Estos días se cumplen setenta y nueve años de las desapariciones masivas de ciudadanos en el norte de Gran Canaria a manos de los falangistas, concretamente en una quincena sangrienta que transcurrió entre los meses de marzo y abril de 1937. De estos episodios vergonzosos, hoy voy a focalizar en la tragedia vivida en silencio durante todos estos años por las familias de los represaliados de Agaete. Se trata de un episodio poco conocido por quienes visitan el pueblo incluso con cierta asiduidad, pero ello no quita que muchas personas recuerden todos los días de su vida los dramáticos acontecimientos ocurridos en la madrugada del 4 de abril de 1937, cuando veintisiete hombres fueron arrebatados de sus casas en mitad de la noche. La mayoría de ellos eran del valle, aunque unos cuantos vivían en el pueblo. Personalmente he conocido muy de cerca la historia de uno de ellos, César Expósito. Quién sabe si por algún tipo de animadversión personal, su nombre apareció en la lista que el chivato del pueblo facilitó a los asesinos. La excusa para cometer estos asesinatos de los veintisiete habría sido la participación en sociedades obreras, a las que no está claro que César Expósito perteneciese. Por aquel entonces tenía aproximadamente treinta y cinco años de edad, y era el matarife del pueblo. Hoy se pueden contemplar los ganchos para colgar las reses que él mismo clavó en la pared del puente donde se emplazaba el antiguo matadero y que nos conduce al Huerto de las Flores. César era un hombre de personalidad arrolladora, alegre y dinamizador (él fue uno de los que comenzaron a fabricar los papagüevos de la Rama). La historia de César Expósito comenzó a ser parte de la mía el día en que asistí junto a su familia al emocionantísimo homenaje y entierro en Arucas de los represaliados del Pozo de las Brujas. Hoy puedo afirmar con orgullo que soy su nieta política, al haberme casado con uno de sus descendientes.

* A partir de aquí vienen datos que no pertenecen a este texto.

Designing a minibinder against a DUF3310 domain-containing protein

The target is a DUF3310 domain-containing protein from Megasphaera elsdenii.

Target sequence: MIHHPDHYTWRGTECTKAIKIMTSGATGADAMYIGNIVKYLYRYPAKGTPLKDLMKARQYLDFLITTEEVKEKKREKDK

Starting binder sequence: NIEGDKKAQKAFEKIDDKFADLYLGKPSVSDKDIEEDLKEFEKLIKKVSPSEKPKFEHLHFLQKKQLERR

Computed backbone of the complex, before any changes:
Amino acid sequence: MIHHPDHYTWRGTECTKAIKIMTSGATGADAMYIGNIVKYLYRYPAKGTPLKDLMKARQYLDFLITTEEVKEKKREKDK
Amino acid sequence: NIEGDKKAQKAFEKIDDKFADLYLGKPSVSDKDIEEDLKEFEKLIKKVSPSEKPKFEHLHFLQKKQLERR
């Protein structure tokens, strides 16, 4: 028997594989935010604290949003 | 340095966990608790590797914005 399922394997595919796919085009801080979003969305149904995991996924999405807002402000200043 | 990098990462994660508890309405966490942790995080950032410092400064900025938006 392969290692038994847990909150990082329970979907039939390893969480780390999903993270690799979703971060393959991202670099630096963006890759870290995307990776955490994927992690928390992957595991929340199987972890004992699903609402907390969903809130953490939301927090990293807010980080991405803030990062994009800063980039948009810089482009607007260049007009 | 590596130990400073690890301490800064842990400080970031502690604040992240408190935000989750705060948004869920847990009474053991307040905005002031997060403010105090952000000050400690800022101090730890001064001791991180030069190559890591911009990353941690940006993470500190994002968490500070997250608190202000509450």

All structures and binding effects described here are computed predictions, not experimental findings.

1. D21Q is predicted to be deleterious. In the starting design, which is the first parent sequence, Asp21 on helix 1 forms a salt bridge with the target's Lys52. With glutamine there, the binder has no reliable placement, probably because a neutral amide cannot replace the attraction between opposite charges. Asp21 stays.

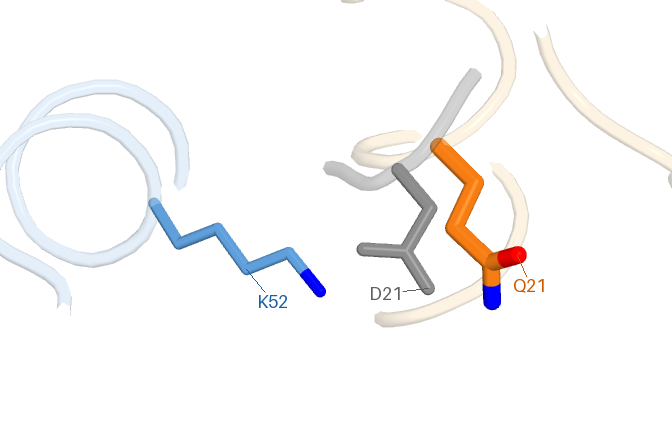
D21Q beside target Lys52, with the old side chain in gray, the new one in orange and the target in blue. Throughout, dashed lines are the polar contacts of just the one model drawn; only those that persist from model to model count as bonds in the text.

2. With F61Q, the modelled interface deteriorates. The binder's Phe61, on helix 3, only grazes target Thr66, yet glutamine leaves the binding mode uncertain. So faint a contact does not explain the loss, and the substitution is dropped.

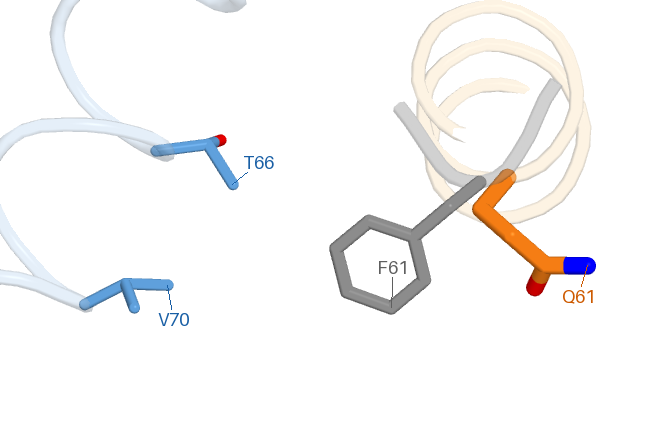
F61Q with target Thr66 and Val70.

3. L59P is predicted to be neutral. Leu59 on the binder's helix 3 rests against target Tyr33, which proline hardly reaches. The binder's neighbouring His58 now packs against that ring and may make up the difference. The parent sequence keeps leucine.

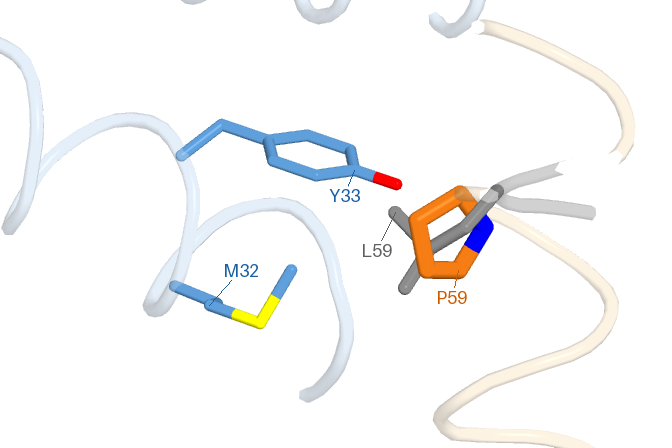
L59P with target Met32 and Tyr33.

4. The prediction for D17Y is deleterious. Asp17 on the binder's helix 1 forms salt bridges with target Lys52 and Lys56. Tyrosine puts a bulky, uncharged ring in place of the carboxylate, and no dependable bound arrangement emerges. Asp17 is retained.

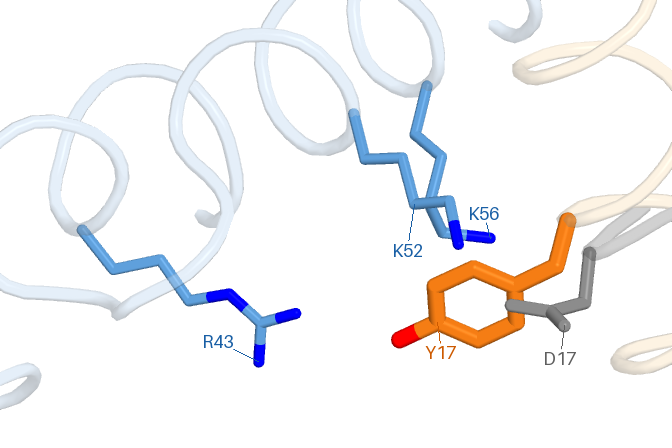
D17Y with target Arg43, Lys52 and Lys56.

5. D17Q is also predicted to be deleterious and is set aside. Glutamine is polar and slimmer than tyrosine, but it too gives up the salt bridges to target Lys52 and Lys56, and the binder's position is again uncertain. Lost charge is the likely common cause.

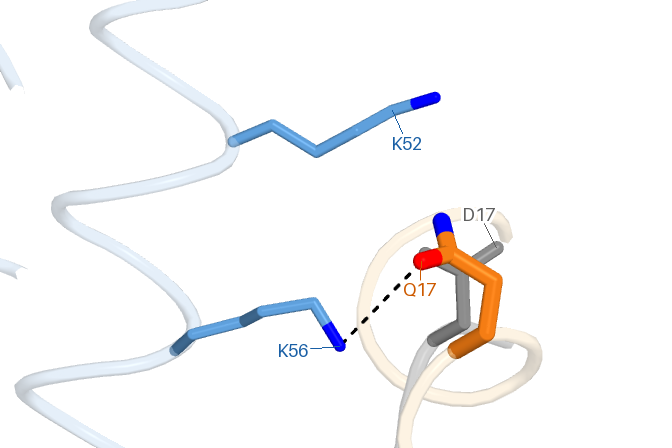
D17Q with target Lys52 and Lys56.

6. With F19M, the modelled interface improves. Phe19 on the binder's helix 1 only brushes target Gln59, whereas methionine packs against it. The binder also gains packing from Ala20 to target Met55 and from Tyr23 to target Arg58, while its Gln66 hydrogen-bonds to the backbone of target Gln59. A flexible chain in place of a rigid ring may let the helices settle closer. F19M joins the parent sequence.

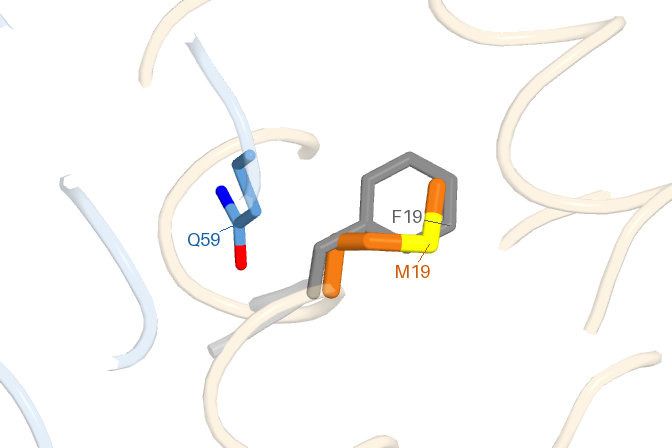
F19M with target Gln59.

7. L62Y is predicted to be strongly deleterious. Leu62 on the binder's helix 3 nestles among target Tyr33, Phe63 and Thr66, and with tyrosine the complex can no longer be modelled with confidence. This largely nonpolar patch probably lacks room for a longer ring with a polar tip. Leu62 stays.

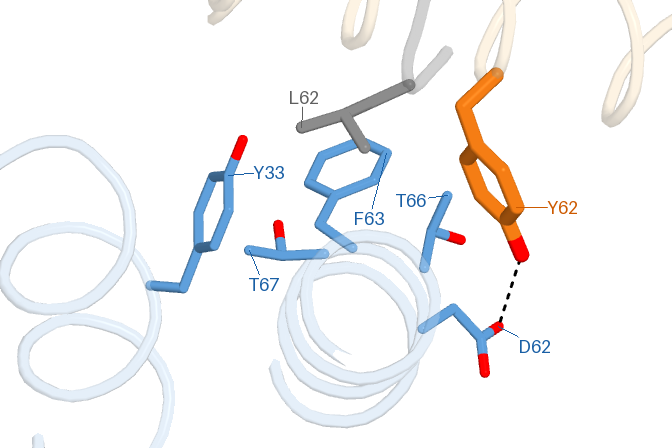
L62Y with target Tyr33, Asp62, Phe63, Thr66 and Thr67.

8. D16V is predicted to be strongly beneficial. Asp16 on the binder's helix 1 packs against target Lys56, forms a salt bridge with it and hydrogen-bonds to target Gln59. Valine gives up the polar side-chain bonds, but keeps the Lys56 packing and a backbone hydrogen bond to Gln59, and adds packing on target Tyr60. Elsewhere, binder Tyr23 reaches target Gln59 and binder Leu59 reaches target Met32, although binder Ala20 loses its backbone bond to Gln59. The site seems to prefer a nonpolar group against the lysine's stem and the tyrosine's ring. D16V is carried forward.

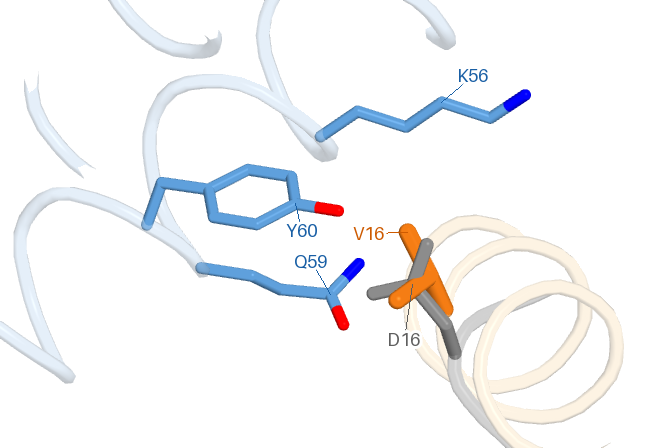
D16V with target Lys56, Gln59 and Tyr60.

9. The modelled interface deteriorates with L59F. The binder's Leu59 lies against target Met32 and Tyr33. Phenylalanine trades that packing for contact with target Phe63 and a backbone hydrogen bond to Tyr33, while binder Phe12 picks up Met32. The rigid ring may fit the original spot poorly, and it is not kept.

Cuando hablamos de las víctimas del franquismo y de la necesidad de reivindicar la memoria histórica, estamos hablando del dolor soportado en silencio durante todos estos años por sus huérfanos y sus viudas. Para esos niños y niñas de la guerra, la orfandad impuesta por el crimen fue silenciada en el día a día y la cotidiana necesidad de sobrevivir durante la dictadura. Porque para las viudas de los represaliados no hubo estancos, ni administraciones de lotería, ni siquiera una tumba donde poder rezar a sus maridos. Tampoco sus nombres figurarían en ninguna cruz por los caídos. Casi ochenta años más tarde, los desaparecidos de Agaete no tienen un sitio donde poder ser recordados. Lo diré abiertamente: urge que el pueblo les rinda homenaje pronto, antes de que sus hijos e hijas -ya octogenarios- fallezcan sin consuelo. Es necesario que los nombres y apellidos de los asesinados, arrojados cruelmente a la sima, reciban el calor del rayo del mediodía y el rocío de la madrugada en los años venideros, tal vez, por qué no, en la misma plaza donde se erige la cruz de los caídos.

La sima de Jinámar es esa asignatura pendiente que tenemos todos los grancanarios: los que conocemos las historias de los represaliados y los que no. Al igual que sucede con los otros pozos que deben seguir siendo excavados, sería deseable que se pudiesen retirar los restos de quienes perecieron por la injusticia y la barbarie ilegal del alzamiento militar del 36 en la Sima de Jinámar. Para que las hijas de César y los descendientes de las demás víctimas de Gran Canaria vivan el resto de su vida con el alivio de que finalmente se hizo justicia. O, al menos, se intentó.